Это было более или менее точно. Был вопрос, когда я вступил в Бейтар, и под ним — правильный ответ. Был вопрос о должностях, которые я занимал, и под ним — мой полный ответ. Был также вопрос о числе встреч с Жаботинским, в ответе на который следователь написал «неоднократно».

—    Это довольно точно, гражданин следователь, — ответил я на вопрос. — Но жаль, что вы не внесли в протокол несколько вещей, которые я сказал, и я попросил бы их добавить.

—    Не буду ничего добавлять, — сердито ответил следователь. — Думаете, я внесу в протокол всю чепуху, которую вы здесь рассказали? Я не обязан заполнять эти листы вашей риторикой. Протокол пишу я, а не вы.

—    Да, но протокол должен быть полный, — пытался я убедить следователя.

—    Ничего не добавлю, — упрямо ответил он. — В суде сможете сказать все, что не вошло в протокол.

—    Значит, будет суд? — спросил я с внутренней дрожью и радостью одновременно.

—    Конечно, будет суд. Вы находитесь в Советском Союзе, и у нас каждому человеку, даже преступнику, дается возможность защищать себя. Теперь подпишите.

Я еще немного поколебался. «Может быть, мне поможет, — подумал я (святая наивность!), — если он внесет в протокол мой рассказ о социальном происхождении членов Бейтара, о том, что еще подростком мне приходилось давать частные уроки и этим помогать семье?» Но было ясно, что он не добавит ничего к своему короткому переписанному начисто сочинению. Против написанного я не возражал — я мог снова повторить те же слова и подписаться под ними. Слова про предстоящий суд и возможность защищаться мое сознание тоже не отвергло.
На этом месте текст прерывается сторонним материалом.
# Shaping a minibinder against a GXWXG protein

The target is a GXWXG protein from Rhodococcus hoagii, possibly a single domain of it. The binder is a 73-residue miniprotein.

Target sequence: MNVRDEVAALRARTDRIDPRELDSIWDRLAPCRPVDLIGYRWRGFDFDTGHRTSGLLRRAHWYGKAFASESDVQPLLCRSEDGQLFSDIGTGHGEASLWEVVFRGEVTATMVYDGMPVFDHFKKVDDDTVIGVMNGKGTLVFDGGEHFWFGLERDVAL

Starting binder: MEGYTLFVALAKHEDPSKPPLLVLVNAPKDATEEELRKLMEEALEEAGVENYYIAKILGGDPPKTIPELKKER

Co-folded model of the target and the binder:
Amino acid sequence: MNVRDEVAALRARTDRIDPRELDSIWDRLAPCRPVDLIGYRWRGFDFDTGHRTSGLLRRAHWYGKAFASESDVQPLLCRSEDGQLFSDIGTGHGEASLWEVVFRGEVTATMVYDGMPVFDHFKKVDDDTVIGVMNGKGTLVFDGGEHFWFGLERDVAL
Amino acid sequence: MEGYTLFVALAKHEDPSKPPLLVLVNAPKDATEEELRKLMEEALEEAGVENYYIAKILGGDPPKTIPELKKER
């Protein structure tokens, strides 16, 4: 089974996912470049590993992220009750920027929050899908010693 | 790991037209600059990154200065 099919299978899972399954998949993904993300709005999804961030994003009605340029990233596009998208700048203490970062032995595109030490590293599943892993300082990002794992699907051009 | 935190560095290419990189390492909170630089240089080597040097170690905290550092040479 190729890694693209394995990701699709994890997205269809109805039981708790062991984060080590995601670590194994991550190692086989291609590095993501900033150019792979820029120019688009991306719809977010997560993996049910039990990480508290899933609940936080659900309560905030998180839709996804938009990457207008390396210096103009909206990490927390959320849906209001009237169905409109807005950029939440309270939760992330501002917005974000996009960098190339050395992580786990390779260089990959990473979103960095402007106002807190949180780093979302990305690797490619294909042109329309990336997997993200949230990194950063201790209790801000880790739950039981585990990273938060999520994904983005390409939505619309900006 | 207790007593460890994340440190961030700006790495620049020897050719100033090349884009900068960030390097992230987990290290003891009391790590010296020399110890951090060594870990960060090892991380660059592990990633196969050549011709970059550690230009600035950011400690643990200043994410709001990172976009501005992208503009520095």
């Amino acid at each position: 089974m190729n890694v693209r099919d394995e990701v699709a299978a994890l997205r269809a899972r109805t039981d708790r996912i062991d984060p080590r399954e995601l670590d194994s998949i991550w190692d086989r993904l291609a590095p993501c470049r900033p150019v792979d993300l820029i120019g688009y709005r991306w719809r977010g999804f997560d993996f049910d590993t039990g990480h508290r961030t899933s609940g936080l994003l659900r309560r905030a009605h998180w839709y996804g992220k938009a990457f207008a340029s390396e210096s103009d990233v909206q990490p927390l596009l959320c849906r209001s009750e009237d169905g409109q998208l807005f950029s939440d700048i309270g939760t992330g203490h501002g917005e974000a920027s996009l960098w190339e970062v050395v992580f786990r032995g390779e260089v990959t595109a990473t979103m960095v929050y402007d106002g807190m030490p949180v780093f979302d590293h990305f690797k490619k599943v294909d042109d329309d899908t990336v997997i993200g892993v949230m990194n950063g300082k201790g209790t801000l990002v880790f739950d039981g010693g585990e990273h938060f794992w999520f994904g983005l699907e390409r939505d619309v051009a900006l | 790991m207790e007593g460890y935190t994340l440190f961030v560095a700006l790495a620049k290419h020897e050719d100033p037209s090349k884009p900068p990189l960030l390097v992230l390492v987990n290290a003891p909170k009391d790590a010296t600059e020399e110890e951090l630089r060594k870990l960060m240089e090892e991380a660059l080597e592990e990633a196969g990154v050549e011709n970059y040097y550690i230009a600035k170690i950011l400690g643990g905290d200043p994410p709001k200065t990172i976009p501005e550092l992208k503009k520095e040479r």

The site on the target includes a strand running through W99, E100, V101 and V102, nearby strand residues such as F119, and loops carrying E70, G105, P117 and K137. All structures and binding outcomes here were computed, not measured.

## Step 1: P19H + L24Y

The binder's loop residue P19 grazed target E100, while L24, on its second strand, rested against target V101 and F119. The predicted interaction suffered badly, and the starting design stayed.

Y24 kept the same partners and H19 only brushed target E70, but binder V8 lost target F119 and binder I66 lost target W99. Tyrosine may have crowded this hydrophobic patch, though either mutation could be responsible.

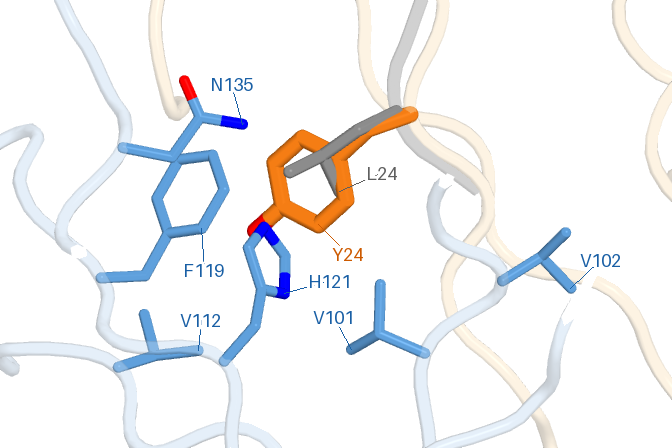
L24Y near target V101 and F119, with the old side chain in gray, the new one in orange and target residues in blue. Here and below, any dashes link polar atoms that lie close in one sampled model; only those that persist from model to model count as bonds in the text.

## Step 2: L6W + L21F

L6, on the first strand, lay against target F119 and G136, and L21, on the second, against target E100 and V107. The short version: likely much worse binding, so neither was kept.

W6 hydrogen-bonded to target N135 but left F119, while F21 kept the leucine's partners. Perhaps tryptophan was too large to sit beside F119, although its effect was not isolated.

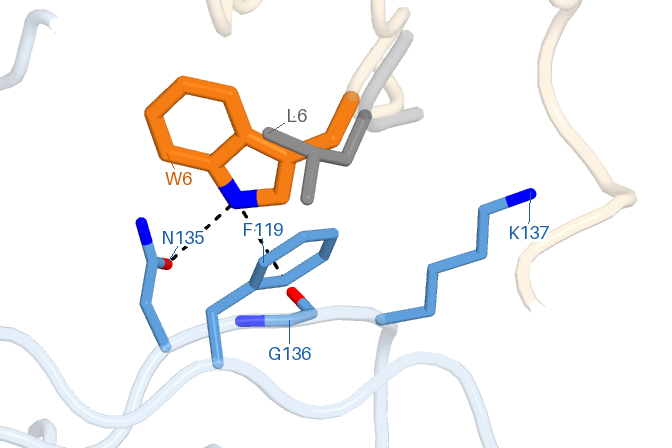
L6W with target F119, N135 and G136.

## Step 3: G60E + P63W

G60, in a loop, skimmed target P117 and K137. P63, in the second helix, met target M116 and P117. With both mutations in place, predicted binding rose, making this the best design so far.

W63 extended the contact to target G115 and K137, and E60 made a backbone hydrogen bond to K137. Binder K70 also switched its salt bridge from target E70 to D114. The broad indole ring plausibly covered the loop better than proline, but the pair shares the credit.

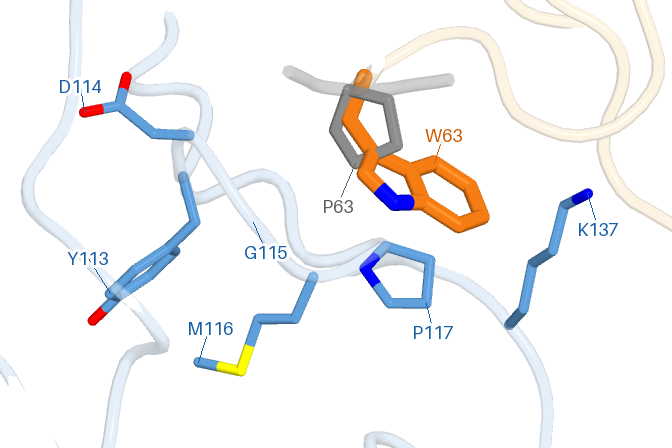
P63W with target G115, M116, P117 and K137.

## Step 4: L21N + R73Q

Поэтому я протянул руку к протоколу, но следователь дал мне вначале первую страницу, исписанную аккуратным почерком, и я поставил подпись в самом ее уголке. Вторая страница была исписана наполовину, и я хотел поставить свою подпись на некотором расстоянии от нижней строки. Следователь заметил, что мне следует подписаться непосредственно под последней строкой, чтобы никто не мог ничего дописать. Какой педантизм!

—    Ну, теперь можете вернуться в камеру. Жалобы имеются?

—    Нет, у меня нет жалоб, но я прошу вернуть мне две книги, которые у меня отняли здесь в тюрьме вместе с личными вещами.

—    Я этим поинтересуюсь, но не знаю, имеете ли вы право читать в камере.

Он повернулся к двери, чтобы позвать конвоира. В этот момент у меня мелькнула идея:

—    Гражданин следователь, — обратился я к нему, встав из-за стола, — я бы попросил пригласить завтра переводчика. Я понимаю, правда, все, что вы мне говорите, но не знаю русский настолько хорошо, чтобы точно и полностью выразить свои мысли. Отвечая на вопросы, я часто не нахожу нужных слов.

—    По-моему, вы знаете русский достаточно хорошо, и при желании могли бы давать полные и точные ответы. Но ладно, на следующую беседу постараюсь пригласить переводчика.

Он так и сказал: «На беседу».

Я поблагодарил следователя, и меня отвели в камеру.

Дверь камеры отворилась, разбудив моих соседей.

—    Все в порядке? — раздался шепот.

—    В порядке, в порядке, у нас была «беседа». Я хочу спать.

—    Спокойной ночи, завтра поговорим.

Ночи оставалось совсем немного. С первым лучом солнца в воздухе Лукишек пронесся резкий и острый как бритва сигнал: «Подъем!»